Hill v. Coursey

Summarized by:

  • Court: Oregon Court of Appeals
  • Area(s) of Law: Evidence
  • Date Filed: 12-16-2015
  • Case #: A154700
  • Judge(s)/Court Below: Lagesen, P.J.; Garrett, J.; & Schuman, S.J. Per Curiam.
  • Full Text Opinion

A court-appointed attorney is not constitutionally inadequate when the attorney fails to object to testimony of an out-of-court statement detailing an opinion about the credibility of another witness.

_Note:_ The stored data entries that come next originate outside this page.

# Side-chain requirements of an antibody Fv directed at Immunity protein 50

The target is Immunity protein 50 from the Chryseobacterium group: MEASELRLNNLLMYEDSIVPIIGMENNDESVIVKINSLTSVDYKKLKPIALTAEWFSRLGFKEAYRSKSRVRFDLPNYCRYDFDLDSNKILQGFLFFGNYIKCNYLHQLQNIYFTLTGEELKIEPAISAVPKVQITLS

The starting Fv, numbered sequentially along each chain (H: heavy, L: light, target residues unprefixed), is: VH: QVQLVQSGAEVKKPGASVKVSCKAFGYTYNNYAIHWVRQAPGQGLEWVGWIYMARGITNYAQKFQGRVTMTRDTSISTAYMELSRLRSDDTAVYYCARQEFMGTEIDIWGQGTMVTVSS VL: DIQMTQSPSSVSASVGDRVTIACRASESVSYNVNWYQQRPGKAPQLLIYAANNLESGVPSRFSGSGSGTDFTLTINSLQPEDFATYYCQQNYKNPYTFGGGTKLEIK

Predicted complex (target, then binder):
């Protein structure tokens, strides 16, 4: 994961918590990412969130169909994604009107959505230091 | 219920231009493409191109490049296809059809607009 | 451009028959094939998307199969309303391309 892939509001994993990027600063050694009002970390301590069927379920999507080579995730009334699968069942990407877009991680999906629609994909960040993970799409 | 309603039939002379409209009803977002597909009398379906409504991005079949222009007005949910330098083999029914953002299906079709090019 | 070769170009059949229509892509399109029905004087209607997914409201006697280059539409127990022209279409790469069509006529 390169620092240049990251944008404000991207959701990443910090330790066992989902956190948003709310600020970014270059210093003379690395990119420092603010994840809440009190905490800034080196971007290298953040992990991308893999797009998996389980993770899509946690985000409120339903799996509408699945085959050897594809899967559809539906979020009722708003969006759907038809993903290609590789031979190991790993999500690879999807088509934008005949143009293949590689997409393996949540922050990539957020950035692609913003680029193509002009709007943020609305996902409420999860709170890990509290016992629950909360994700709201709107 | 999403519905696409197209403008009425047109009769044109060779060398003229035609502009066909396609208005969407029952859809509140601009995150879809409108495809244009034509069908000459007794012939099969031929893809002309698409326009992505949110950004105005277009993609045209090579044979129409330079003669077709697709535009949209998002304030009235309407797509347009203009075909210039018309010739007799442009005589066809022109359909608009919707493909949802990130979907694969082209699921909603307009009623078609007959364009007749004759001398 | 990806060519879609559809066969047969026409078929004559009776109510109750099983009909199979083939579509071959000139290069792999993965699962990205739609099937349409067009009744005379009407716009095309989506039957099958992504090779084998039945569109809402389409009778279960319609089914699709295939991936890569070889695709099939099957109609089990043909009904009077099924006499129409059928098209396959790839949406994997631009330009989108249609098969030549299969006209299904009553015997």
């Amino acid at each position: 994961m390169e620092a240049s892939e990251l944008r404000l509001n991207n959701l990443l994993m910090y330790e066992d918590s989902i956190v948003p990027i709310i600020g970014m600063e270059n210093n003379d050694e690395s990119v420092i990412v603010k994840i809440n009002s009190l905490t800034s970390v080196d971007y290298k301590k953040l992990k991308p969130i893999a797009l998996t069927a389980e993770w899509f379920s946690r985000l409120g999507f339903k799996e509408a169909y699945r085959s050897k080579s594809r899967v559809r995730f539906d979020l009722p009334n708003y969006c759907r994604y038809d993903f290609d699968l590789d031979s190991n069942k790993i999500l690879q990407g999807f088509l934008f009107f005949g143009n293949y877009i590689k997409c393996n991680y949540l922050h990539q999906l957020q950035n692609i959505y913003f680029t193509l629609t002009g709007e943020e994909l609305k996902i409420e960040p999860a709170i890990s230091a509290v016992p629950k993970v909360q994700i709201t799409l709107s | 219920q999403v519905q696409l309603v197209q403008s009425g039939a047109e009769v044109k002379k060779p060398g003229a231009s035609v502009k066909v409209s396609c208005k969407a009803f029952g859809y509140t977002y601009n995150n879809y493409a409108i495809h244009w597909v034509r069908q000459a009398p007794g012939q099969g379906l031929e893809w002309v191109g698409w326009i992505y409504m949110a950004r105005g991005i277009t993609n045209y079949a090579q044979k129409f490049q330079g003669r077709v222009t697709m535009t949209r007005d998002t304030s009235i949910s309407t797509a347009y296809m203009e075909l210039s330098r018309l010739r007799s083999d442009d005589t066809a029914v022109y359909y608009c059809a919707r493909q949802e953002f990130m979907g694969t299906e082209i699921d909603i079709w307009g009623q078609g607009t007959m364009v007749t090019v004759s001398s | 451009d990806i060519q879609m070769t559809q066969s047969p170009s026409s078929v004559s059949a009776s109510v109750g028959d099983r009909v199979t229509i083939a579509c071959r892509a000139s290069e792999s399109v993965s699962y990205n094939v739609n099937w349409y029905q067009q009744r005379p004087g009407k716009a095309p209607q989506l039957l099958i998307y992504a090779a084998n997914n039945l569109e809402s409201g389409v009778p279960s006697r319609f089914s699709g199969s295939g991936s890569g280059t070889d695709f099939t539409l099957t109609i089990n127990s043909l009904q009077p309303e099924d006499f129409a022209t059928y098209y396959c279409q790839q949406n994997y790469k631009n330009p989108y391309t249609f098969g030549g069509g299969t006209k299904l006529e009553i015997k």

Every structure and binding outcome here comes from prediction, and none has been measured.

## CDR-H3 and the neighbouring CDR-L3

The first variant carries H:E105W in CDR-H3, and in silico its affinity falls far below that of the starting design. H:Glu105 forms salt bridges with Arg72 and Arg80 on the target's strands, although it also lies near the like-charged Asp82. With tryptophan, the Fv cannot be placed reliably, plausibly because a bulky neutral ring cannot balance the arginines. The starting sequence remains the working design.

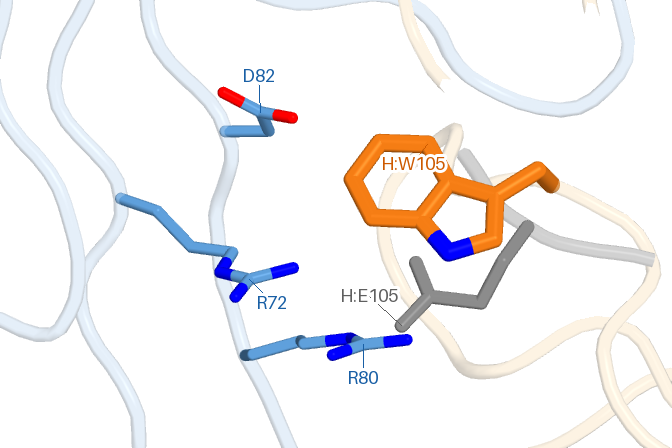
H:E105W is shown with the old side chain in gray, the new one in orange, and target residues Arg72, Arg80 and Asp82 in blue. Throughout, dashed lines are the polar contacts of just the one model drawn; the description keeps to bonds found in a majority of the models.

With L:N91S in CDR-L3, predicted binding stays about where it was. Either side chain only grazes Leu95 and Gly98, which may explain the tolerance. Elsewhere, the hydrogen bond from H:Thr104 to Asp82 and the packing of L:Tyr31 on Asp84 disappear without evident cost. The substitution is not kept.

Petitioner was convicted of multiple counts of first-degree sexual abuse. Petitioner appealed a judgment denying post-conviction relief, arguing that his attorney failed to object to testimony by an investigating officer, which Petitioner alleged impermissibly questioned the credibility of another witness. The officer testified that she had told Petitioner that she believed the victim’s allegations against Petitioner were true. The Court held that, while a witness may not comment on another witness’s credibility, the statement made by the officer was merely recounting a permissible out-of-court statement. The Court therefore held that Petitioner’s counsel was not inadequate for failing to object to the officer’s statement, and that the post-conviction court did not err when it denied Petitioner post-conviction relief. Affirmed.